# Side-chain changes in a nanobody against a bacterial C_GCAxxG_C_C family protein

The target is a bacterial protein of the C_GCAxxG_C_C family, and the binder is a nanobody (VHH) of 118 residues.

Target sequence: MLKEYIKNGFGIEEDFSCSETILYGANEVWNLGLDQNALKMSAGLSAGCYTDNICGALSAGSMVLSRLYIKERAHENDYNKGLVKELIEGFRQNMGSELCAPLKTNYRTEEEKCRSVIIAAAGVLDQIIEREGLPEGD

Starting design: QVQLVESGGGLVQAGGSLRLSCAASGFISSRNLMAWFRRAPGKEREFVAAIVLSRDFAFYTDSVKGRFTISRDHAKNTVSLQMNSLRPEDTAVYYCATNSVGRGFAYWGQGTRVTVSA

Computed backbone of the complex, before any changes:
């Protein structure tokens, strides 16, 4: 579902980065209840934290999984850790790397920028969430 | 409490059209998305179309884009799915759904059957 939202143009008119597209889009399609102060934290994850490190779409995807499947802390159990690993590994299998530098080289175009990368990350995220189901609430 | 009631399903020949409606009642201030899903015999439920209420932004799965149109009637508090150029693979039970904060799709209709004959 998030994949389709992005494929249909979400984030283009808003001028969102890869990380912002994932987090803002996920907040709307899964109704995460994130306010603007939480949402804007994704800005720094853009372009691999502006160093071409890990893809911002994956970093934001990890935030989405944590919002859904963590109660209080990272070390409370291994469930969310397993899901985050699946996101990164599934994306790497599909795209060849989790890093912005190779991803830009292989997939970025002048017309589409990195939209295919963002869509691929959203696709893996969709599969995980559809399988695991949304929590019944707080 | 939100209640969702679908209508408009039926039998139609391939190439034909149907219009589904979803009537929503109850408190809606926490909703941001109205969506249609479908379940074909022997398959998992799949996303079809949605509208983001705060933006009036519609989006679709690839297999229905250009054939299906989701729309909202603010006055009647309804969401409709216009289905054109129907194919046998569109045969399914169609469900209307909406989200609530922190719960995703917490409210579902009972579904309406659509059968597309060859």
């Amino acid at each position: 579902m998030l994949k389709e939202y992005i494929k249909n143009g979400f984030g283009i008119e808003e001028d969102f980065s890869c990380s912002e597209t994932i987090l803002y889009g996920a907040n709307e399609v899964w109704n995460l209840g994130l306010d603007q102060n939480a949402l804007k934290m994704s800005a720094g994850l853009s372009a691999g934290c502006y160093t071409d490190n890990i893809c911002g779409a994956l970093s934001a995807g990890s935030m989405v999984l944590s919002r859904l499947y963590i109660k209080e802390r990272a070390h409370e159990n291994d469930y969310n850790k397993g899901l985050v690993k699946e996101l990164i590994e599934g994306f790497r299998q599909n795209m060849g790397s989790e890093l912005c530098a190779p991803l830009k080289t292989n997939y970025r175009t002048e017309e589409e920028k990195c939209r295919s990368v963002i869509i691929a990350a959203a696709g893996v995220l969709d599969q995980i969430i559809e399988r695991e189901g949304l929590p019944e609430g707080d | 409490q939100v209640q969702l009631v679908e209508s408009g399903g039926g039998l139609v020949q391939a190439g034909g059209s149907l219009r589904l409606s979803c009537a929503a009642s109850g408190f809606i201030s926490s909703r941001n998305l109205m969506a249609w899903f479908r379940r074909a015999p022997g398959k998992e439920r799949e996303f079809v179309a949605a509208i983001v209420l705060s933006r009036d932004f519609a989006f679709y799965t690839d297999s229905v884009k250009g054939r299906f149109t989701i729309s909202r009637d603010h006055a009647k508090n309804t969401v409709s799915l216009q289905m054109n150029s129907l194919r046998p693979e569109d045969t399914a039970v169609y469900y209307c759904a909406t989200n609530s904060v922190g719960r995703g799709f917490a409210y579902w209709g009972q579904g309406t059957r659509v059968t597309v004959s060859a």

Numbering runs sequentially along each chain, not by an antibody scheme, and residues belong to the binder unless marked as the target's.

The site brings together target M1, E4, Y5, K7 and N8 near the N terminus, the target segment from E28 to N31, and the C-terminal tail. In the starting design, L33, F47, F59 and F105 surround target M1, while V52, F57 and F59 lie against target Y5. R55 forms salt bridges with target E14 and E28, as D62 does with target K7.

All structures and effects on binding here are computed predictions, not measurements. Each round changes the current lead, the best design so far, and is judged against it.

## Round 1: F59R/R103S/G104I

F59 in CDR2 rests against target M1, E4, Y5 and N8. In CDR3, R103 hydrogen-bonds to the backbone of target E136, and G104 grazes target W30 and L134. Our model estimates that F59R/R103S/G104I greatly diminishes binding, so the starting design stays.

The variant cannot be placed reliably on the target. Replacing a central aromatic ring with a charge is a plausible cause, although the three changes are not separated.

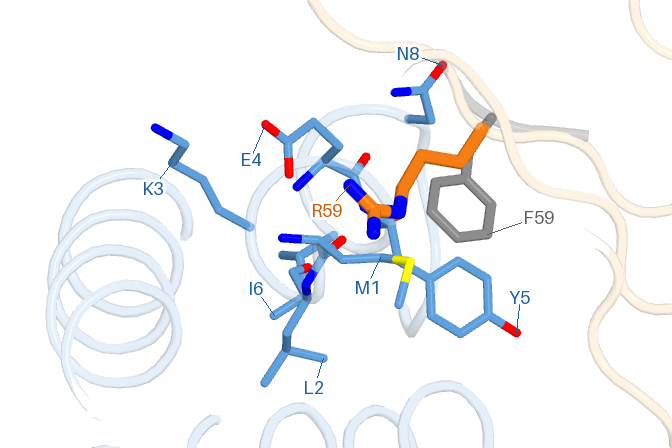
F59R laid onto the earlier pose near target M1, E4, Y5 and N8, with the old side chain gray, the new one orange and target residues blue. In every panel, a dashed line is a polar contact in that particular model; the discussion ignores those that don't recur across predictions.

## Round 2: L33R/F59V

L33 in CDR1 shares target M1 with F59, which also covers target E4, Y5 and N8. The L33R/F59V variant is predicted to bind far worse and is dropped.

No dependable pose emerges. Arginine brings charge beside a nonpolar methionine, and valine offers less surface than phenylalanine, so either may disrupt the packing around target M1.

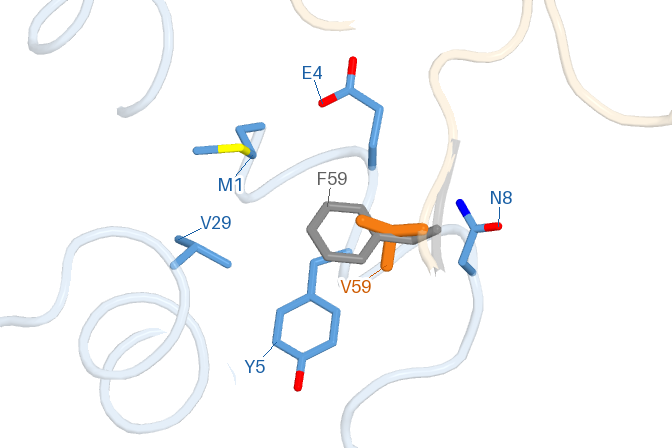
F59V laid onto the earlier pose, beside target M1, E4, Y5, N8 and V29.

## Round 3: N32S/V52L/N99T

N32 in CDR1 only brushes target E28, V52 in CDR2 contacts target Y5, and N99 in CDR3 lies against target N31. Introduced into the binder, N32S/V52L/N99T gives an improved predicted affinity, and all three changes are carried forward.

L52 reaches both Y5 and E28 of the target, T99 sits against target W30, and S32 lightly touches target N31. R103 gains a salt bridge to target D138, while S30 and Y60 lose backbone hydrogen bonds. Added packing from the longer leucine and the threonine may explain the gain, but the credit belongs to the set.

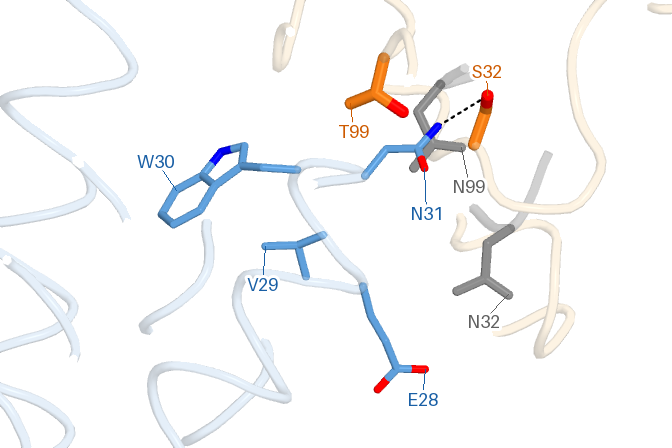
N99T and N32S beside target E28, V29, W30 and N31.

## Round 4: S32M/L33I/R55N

_What you are asked to do_. Only the text of the entries above, transcribed exactly, should be given; leave out pictures.

_Task result_.
# Side-chain changes in a nanobody against a bacterial C_GCAxxG_C_C family protein

The target is a bacterial protein of the C_GCAxxG_C_C family, and the binder is a nanobody (VHH) of 118 residues.

Target sequence: MLKEYIKNGFGIEEDFSCSETILYGANEVWNLGLDQNALKMSAGLSAGCYTDNICGALSAGSMVLSRLYIKERAHENDYNKGLVKELIEGFRQNMGSELCAPLKTNYRTEEEKCRSVIIAAAGVLDQIIEREGLPEGD

Starting design: QVQLVESGGGLVQAGGSLRLSCAASGFISSRNLMAWFRRAPGKEREFVAAIVLSRDFAFYTDSVKGRFTISRDHAKNTVSLQMNSLRPEDTAVYYCATNSVGRGFAYWGQGTRVTVSA

Computed backbone of the complex, before any changes:
């Protein structure tokens, strides 16, 4: 579902980065209840934290999984850790790397920028969430 | 409490059209998305179309884009799915759904059957 939202143009008119597209889009399609102060934290994850490190779409995807499947802390159990690993590994299998530098080289175009990368990350995220189901609430 | 009631399903020949409606009642201030899903015999439920209420932004799965149109009637508090150029693979039970904060799709209709004959 998030994949389709992005494929249909979400984030283009808003001028969102890869990380912002994932987090803002996920907040709307899964109704995460994130306010603007939480949402804007994704800005720094853009372009691999502006160093071409890990893809911002994956970093934001990890935030989405944590919002859904963590109660209080990272070390409370291994469930969310397993899901985050699946996101990164599934994306790497599909795209060849989790890093912005190779991803830009292989997939970025002048017309589409990195939209295919963002869509691929959203696709893996969709599969995980559809399988695991949304929590019944707080 | 939100209640969702679908209508408009039926039998139609391939190439034909149907219009589904979803009537929503109850408190809606926490909703941001109205969506249609479908379940074909022997398959998992799949996303079809949605509208983001705060933006009036519609989006679709690839297999229905250009054939299906989701729309909202603010006055009647309804969401409709216009289905054109129907194919046998569109045969399914169609469900209307909406989200609530922190719960995703917490409210579902009972579904309406659509059968597309060859």
């Amino acid at each position: 579902m998030l994949k389709e939202y992005i494929k249909n143009g979400f984030g283009i008119e808003e001028d969102f980065s890869c990380s912002e597209t994932i987090l803002y889009g996920a907040n709307e399609v899964w109704n995460l209840g994130l306010d603007q102060n939480a949402l804007k934290m994704s800005a720094g994850l853009s372009a691999g934290c502006y160093t071409d490190n890990i893809c911002g779409a994956l970093s934001a995807g990890s935030m989405v999984l944590s919002r859904l499947y963590i109660k209080e802390r990272a070390h409370e159990n291994d469930y969310n850790k397993g899901l985050v690993k699946e996101l990164i590994e599934g994306f790497r299998q599909n795209m060849g790397s989790e890093l912005c530098a190779p991803l830009k080289t292989n997939y970025r175009t002048e017309e589409e920028k990195c939209r295919s990368v963002i869509i691929a990350a959203a696709g893996v995220l969709d599969q995980i969430i559809e399988r695991e189901g949304l929590p019944e609430g707080d | 409490q939100v209640q969702l009631v679908e209508s408009g399903g039926g039998l139609v020949q391939a190439g034909g059209s149907l219009r589904l409606s979803c009537a929503a009642s109850g408190f809606i201030s926490s909703r941001n998305l109205m969506a249609w899903f479908r379940r074909a015999p022997g398959k998992e439920r799949e996303f079809v179309a949605a509208i983001v209420l705060s933006r009036d932004f519609a989006f679709y799965t690839d297999s229905v884009k250009g054939r299906f149109t989701i729309s909202r009637d603010h006055a009647k508090n309804t969401v409709s799915l216009q289905m054109n150029s129907l194919r046998p693979e569109d045969t399914a039970v169609y469900y209307c759904a909406t989200n609530s904060v922190g719960r995703g799709f917490a409210y579902w209709g009972q579904g309406t059957r659509v059968t597309v004959s060859a």

Numbering runs sequentially along each chain, not by an antibody scheme, and residues belong to the binder unless marked as the target's.

The site brings together target M1, E4, Y5, K7 and N8 near the N terminus, the target segment from E28 to N31, and the C-terminal tail. In the starting design, L33, F47, F59 and F105 surround target M1, while V52, F57 and F59 lie against target Y5. R55 forms salt bridges with target E14 and E28, as D62 does with target K7.

All structures and effects on binding here are computed predictions, not measurements. Each round changes the current lead, the best design so far, and is judged against it.

## Round 1: F59R/R103S/G104I

F59 in CDR2 rests against target M1, E4, Y5 and N8. In CDR3, R103 hydrogen-bonds to the backbone of target E136, and G104 grazes target W30 and L134. Our model estimates that F59R/R103S/G104I greatly diminishes binding, so the starting design stays.

The variant cannot be placed reliably on the target. Replacing a central aromatic ring with a charge is a plausible cause, although the three changes are not separated.

F59R laid onto the earlier pose near target M1, E4, Y5 and N8, with the old side chain gray, the new one orange and target residues blue. In every panel, a dashed line is a polar contact in that particular model; the discussion ignores those that don't recur across predictions.

## Round 2: L33R/F59V

L33 in CDR1 shares target M1 with F59, which also covers target E4, Y5 and N8. The L33R/F59V variant is predicted to bind far worse and is dropped.

No dependable pose emerges. Arginine brings charge beside a nonpolar methionine, and valine offers less surface than phenylalanine, so either may disrupt the packing around target M1.

F59V laid onto the earlier pose, beside target M1, E4, Y5, N8 and V29.

## Round 3: N32S/V52L/N99T

N32 in CDR1 only brushes target E28, V52 in CDR2 contacts target Y5, and N99 in CDR3 lies against target N31. Introduced into the binder, N32S/V52L/N99T gives an improved predicted affinity, and all three changes are carried forward.

L52 reaches both Y5 and E28 of the target, T99 sits against target W30, and S32 lightly touches target N31. R103 gains a salt bridge to target D138, while S30 and Y60 lose backbone hydrogen bonds. Added packing from the longer leucine and the threonine may explain the gain, but the credit belongs to the set.

N99T and N32S beside target E28, V29, W30 and N31.

## Round 4: S32M/L33I/R55N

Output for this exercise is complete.